The altered content of amino acid markers observed by us in umbilical cord blood plasma implicated histidine and β-alanine metabolism imbalances. 

The naturally occurring beta-amino acid β-alanine is formed through dihydrouracil and carnosine degradation. Carnosyl β-alanine and related dipeptides represent a water-soluble component of the cellular anti-oxidant protection system, complementing the fat-soluble membrane-anchored antioxidative agents. These dipeptides alleviate toxic effects of reactive oxygen species and unsaturated aldehydes through prevention of protein cross-linking [30]. The reported proliferative effect of β-alanine and related molecules is apparently confined to muscle and nervous tissues, characterized by low proliferative capacity and extremely strong oxidative metabolism. It can be assumed that, apart from the anti-oxidant activity in muscle tissue, these amino acids may contribute to regenerative response and stimulate proliferation of normal (non-tumor) human cells.

The implication of amino acid markers in histidine metabolism may link COVID-19 with disruption of histidine decarboxylation and histamine production pathways during pregnancy.

A coding heterocyclic α-amino acid L-histidine is one of the two conditionally essential amino acids (along with arginine), initially considered essential in children only.  Histidine residues with their unique electronic properties are encountered in catalytically active centers of many enzymes. Histidine is an important precursor in histamine biosynthesis known to play a central role in inflammatory response and certain allergic reactions. Histidine is known to facilitate tissue growth and repair, nerve fiber myelination and hematopoiesis. Histidine deficiency has been shown to promote hearing loss and neurodegeneration.

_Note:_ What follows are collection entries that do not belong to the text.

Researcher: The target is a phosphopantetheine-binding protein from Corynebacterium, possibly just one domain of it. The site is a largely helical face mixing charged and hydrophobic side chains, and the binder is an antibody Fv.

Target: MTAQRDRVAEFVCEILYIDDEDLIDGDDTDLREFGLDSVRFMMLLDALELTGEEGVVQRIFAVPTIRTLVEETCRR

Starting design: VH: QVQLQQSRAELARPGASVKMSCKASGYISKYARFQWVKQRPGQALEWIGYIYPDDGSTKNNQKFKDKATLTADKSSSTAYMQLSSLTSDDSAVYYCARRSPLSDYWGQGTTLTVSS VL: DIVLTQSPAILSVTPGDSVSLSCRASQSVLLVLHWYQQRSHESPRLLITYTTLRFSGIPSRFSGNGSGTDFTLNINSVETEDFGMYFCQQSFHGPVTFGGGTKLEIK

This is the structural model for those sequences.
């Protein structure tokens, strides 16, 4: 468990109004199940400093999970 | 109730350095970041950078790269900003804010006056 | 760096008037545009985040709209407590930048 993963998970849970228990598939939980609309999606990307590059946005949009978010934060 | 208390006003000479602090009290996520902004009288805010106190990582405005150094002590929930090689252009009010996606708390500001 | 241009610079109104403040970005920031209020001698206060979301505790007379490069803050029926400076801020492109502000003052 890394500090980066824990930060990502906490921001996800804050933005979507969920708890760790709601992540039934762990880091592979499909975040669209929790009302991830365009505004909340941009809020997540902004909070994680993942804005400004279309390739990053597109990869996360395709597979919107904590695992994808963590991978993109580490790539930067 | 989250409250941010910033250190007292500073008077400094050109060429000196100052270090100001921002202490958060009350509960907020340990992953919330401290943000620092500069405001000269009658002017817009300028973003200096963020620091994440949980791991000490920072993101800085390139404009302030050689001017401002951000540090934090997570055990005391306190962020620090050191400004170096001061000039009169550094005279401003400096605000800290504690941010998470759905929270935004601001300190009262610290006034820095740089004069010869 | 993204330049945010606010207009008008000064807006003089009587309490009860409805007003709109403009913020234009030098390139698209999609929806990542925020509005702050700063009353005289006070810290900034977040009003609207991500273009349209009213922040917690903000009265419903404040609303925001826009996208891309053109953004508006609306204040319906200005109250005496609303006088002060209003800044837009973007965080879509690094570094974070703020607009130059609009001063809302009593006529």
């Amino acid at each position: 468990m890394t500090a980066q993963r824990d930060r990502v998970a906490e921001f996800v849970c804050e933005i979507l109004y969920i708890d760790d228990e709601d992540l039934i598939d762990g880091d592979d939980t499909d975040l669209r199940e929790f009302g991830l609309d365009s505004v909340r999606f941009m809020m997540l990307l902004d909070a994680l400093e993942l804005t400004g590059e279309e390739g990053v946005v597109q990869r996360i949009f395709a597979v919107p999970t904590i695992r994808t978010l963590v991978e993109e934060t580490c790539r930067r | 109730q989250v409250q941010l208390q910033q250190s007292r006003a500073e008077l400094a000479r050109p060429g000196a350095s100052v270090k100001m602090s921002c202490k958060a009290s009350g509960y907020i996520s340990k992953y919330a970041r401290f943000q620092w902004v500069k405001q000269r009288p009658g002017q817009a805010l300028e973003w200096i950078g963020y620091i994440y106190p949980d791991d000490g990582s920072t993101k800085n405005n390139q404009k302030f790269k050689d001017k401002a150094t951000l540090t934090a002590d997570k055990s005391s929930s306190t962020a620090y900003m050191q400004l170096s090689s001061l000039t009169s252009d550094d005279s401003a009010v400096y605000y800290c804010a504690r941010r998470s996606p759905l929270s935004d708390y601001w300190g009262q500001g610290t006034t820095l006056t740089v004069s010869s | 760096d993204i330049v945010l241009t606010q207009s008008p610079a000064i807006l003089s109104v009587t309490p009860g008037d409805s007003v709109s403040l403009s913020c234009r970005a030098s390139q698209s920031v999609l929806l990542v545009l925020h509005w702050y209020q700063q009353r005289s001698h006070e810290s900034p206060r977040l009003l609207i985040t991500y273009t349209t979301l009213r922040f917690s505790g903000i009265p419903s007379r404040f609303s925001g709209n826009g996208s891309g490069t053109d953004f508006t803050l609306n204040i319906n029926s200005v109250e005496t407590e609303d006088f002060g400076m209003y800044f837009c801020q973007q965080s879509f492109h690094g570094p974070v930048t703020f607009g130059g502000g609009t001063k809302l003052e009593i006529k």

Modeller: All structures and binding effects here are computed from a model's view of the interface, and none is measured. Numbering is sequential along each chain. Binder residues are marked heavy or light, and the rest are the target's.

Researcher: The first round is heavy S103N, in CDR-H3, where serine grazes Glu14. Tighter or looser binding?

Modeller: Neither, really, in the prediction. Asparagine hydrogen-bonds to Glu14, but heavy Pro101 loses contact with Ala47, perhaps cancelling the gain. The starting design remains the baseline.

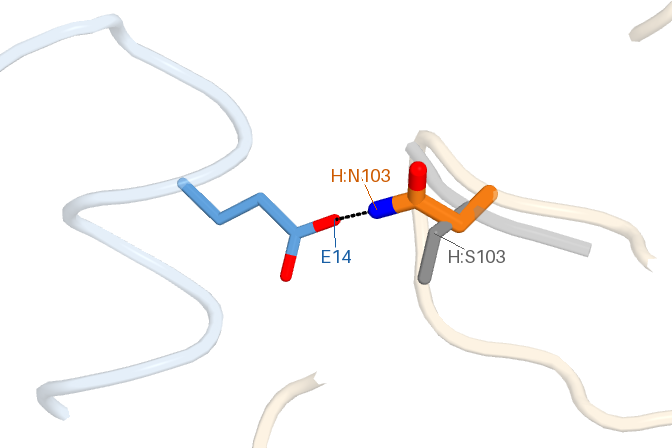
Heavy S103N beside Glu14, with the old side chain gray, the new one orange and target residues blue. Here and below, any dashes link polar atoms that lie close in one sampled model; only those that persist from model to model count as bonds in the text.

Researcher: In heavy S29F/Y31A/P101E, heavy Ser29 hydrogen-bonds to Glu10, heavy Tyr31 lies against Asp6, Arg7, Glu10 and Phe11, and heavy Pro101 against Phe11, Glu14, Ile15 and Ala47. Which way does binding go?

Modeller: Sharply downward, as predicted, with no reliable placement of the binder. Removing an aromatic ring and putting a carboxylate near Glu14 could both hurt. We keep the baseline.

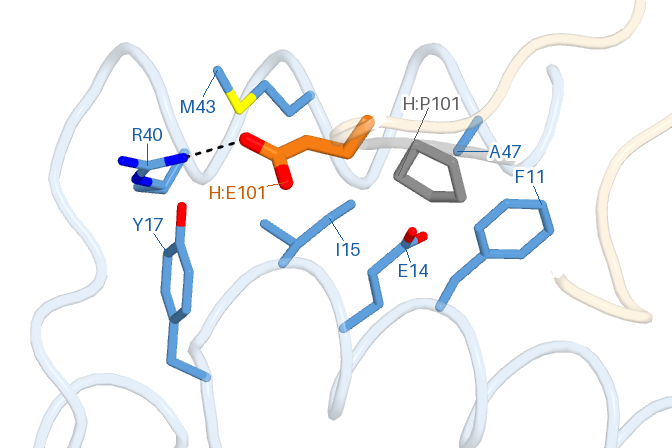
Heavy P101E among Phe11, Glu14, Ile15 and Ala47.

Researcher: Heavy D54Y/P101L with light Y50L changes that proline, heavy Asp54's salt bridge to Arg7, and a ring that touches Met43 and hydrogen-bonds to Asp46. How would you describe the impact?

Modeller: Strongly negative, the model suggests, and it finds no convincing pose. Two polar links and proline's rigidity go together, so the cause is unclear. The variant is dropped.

Overall, the obtained results indicate that SARS-CoV-2 infections may have significant metabolomic effects reflected by altered profiles of marker amino acids in amniotic fluid and umbilical cord blood, as well as in maternal circulation. Considering the vital significance of proteinogenic amino acids, these alterations may affect protein production machinery at all levels of the mother–fetus system even in the absence of COVID-19 symptoms during parturition. Long-term effects of intrauterine exposure to COVID-19 remain a high priority clinical issue. Assessment of metabolic profiles in relation to viral replication, host inflammatory response and altered energy metabolism lays the foundation for future research in this direction.

CONCLUSIONS

In this study, we used the targeted metabolomics approaches to identify changes in systemic levels of amino acids in pregnant patients infected with SARS-CoV-2 at the time of admission to inpatient facilities. Statistically significant differences in concentrations between the control group of conditionally healthy pregnant women and the matched group of patients with COVID-19 were revealed for eight amino acids in the amniotic fluid (1-methylhistidine, 3-methylhistidine, arginine, cystathionine, cystine, glutamine, histidine and trans4-hydroxiproline), five amino acids in the maternal venous blood plasma (1-methylhistidine, lysine, cystine, glutamic acid and glutamine) and four amino acids in the umbilical cord blood plasma (1-methylhistidine, β-alanine, cystine and histidine). Metabolic disorders involving the identified amino acids have been described in a number of pathological conditions including acute respiratory distress syndrome in severe sepsis, H1N1 influenza-associated pneumonia, bacterial pneumonia, sickle cell anemia, thalassemia, malaria, acute asthma, cystic fibrosis, pulmonary hypertension, cardiovascular diseases and certain cancers. Analysis of amino acid markers in representative biological fluids of the mother–fetus system revealed significant COVID-19associated changes in the biosynthesis and catabolism of amino acids involved in inflammatory reactions and altered metabolic patterns with corresponding changes in gene and protein expression. These results may help investigate health outcomes of COVID-19 in newborns and their mothers, which may include endocrine, nervous, allergic and other components, in order to adjust clinical recommendations for COVID-19 in pregnancy.